[Data entries]
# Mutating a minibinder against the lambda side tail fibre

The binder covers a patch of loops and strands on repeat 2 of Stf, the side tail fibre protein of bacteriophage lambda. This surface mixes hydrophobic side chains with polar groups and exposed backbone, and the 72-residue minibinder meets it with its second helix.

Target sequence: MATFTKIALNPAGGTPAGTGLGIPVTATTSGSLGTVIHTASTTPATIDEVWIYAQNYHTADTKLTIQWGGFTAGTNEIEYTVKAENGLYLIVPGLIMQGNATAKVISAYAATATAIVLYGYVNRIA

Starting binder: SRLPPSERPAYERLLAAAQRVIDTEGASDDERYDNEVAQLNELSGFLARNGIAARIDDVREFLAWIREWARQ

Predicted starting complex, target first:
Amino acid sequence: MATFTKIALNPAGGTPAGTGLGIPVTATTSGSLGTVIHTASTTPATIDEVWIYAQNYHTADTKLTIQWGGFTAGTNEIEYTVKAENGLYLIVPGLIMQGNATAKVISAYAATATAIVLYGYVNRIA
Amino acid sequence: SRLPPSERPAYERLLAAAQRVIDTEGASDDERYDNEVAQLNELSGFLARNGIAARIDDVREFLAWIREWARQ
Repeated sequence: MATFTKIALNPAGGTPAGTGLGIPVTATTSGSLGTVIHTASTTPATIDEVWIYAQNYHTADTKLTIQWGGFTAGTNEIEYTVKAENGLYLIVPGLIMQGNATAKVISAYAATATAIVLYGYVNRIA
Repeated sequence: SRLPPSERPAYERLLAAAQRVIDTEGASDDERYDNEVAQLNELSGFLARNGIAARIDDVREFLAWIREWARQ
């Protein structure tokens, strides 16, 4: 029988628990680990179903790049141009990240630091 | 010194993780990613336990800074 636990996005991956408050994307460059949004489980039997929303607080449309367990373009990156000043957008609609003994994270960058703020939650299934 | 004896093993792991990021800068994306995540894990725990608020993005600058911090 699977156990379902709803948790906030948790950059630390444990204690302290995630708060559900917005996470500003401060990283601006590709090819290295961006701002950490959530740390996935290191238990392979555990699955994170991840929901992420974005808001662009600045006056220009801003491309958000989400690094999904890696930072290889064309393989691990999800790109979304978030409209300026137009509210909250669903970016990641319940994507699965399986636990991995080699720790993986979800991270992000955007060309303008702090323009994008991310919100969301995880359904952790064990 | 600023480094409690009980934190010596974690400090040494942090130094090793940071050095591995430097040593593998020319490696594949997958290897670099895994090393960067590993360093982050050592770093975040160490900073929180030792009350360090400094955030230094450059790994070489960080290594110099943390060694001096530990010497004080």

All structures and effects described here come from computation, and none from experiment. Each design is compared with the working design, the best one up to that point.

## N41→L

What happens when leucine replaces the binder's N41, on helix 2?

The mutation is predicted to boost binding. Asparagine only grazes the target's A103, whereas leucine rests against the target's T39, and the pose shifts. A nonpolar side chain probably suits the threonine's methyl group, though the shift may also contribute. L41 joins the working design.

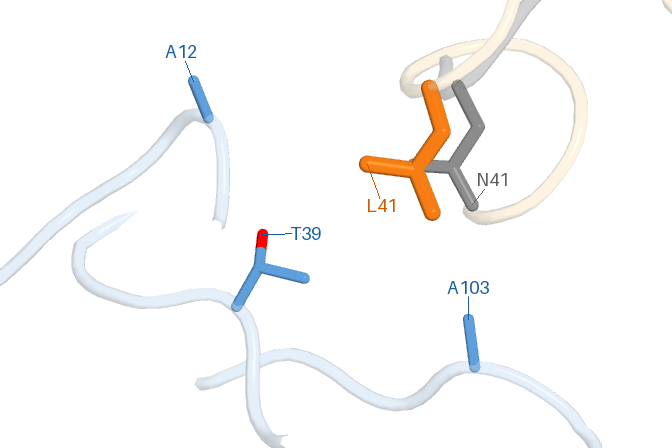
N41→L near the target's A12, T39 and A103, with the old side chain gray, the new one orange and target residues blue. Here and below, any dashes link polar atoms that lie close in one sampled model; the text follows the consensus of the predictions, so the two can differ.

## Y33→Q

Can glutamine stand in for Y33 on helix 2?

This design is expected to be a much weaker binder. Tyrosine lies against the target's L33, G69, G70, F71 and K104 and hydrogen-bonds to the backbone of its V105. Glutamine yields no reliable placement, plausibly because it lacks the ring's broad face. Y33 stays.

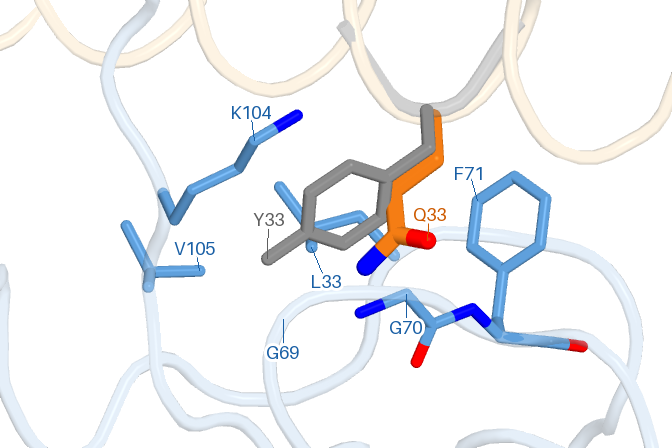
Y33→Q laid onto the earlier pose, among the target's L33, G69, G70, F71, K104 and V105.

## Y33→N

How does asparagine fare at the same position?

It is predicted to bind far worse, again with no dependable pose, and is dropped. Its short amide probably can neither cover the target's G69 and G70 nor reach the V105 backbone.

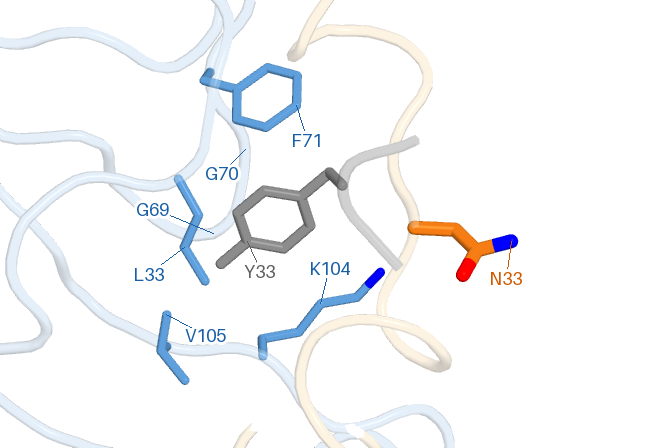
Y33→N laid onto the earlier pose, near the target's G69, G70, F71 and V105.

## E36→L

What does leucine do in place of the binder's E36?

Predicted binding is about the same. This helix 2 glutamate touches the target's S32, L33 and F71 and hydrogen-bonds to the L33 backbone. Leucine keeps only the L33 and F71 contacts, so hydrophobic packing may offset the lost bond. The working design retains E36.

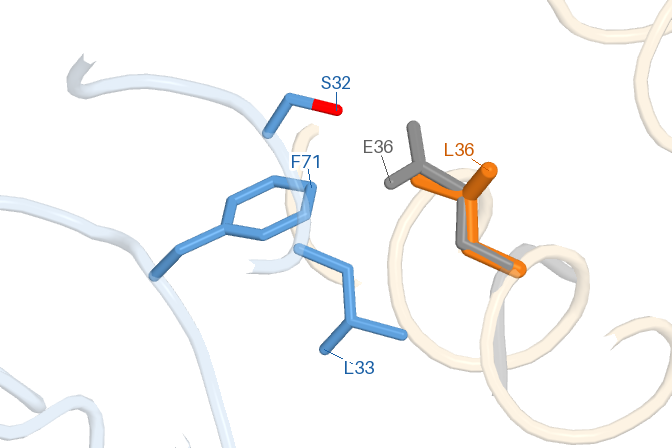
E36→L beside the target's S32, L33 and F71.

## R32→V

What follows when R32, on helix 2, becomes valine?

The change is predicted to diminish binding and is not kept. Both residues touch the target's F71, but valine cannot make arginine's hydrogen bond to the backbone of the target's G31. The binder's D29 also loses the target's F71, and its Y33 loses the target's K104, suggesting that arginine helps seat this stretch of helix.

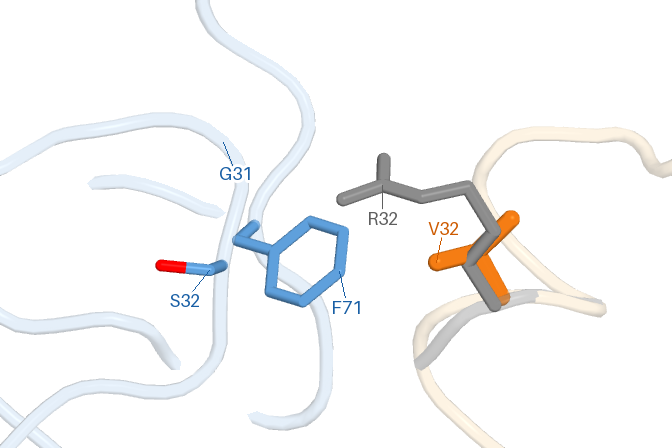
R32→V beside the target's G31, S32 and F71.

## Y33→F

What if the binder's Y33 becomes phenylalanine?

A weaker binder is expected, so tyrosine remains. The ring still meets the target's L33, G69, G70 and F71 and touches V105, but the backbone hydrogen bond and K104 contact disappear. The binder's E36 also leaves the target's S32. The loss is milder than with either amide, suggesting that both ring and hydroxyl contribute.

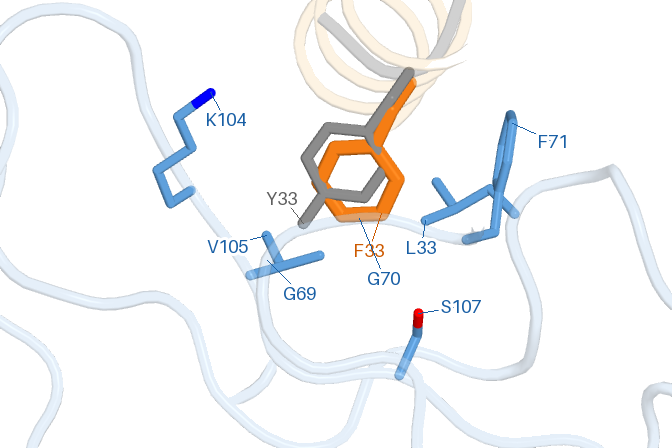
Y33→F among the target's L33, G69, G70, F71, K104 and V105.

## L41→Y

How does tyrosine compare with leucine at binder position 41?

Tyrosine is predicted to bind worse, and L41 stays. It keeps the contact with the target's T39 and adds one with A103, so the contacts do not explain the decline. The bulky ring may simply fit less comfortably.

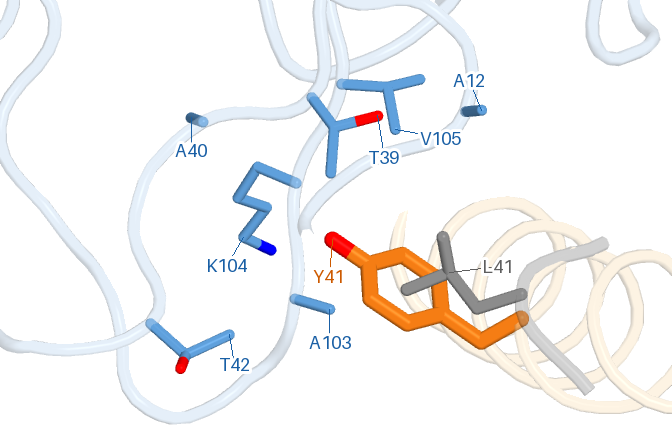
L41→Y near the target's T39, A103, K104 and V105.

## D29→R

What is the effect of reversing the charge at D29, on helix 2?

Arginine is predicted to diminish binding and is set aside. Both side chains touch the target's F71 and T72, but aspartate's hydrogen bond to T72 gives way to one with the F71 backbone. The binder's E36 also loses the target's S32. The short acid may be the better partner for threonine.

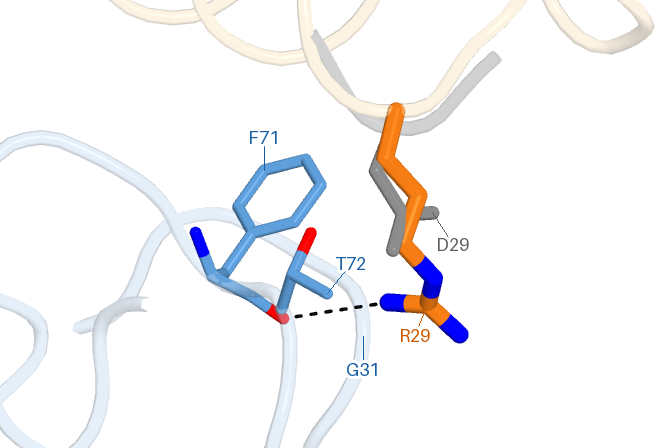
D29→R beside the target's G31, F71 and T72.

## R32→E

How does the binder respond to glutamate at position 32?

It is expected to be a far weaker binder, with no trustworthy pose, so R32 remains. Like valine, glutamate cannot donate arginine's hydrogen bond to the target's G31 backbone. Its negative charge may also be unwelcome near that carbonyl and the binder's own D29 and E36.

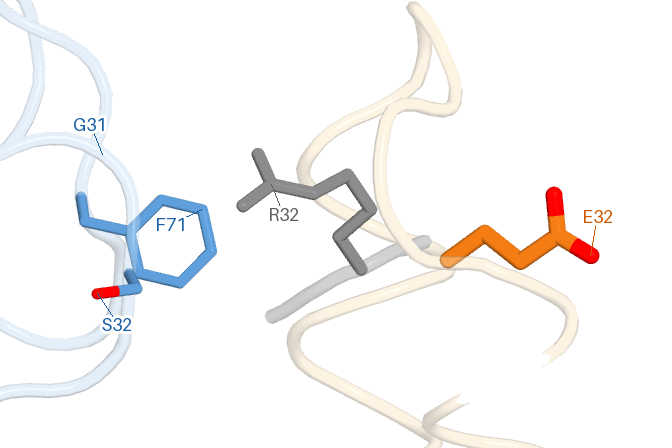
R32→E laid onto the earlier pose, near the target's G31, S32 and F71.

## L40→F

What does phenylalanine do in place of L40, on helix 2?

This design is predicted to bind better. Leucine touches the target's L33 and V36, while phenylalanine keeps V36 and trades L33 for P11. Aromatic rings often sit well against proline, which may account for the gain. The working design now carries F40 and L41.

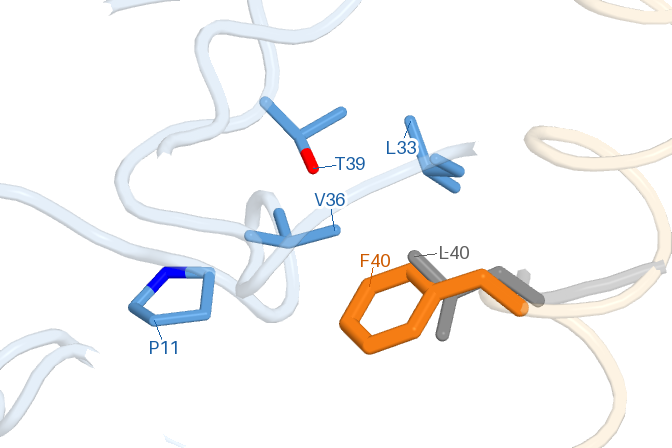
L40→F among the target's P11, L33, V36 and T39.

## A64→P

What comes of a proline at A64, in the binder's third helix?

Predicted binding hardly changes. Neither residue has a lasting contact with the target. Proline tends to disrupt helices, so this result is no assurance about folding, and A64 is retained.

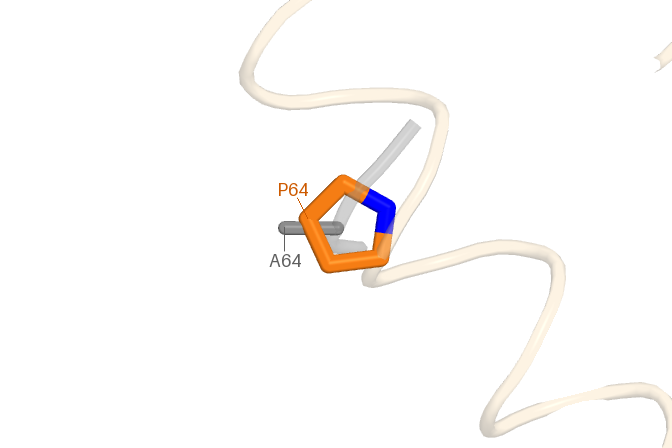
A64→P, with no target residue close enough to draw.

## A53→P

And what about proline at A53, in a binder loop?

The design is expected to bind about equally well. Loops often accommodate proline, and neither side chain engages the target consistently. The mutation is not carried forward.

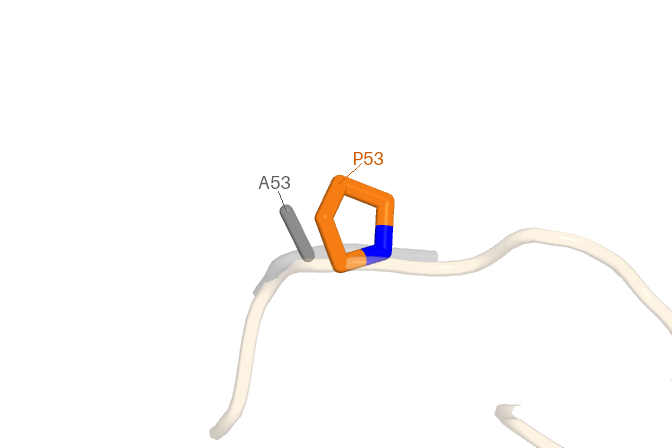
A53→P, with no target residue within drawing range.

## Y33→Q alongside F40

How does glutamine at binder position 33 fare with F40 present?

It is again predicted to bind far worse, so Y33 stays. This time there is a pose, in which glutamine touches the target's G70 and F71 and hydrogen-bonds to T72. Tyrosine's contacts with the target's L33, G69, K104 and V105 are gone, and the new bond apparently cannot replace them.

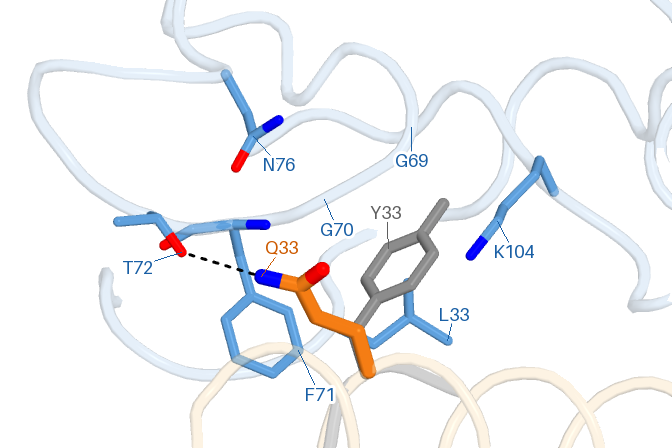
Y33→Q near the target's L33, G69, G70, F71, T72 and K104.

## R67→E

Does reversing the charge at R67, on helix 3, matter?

> _WHAT YOU NEED TO DO_
Set down again, exactly, every line above from the one with "How does the" down to the one with "What does phenylalanine", both ends included. No pictures, and nothing else.

> _ANSWER TO THIS TASK_
How does the binder respond to glutamate at position 32?

It is expected to be a far weaker binder, with no trustworthy pose, so R32 remains. Like valine, glutamate cannot donate arginine's hydrogen bond to the target's G31 backbone. Its negative charge may also be unwelcome near that carbonyl and the binder's own D29 and E36.

R32→E laid onto the earlier pose, near the target's G31, S32 and F71.

## L40→F

What does phenylalanine do in place of L40, on helix 2?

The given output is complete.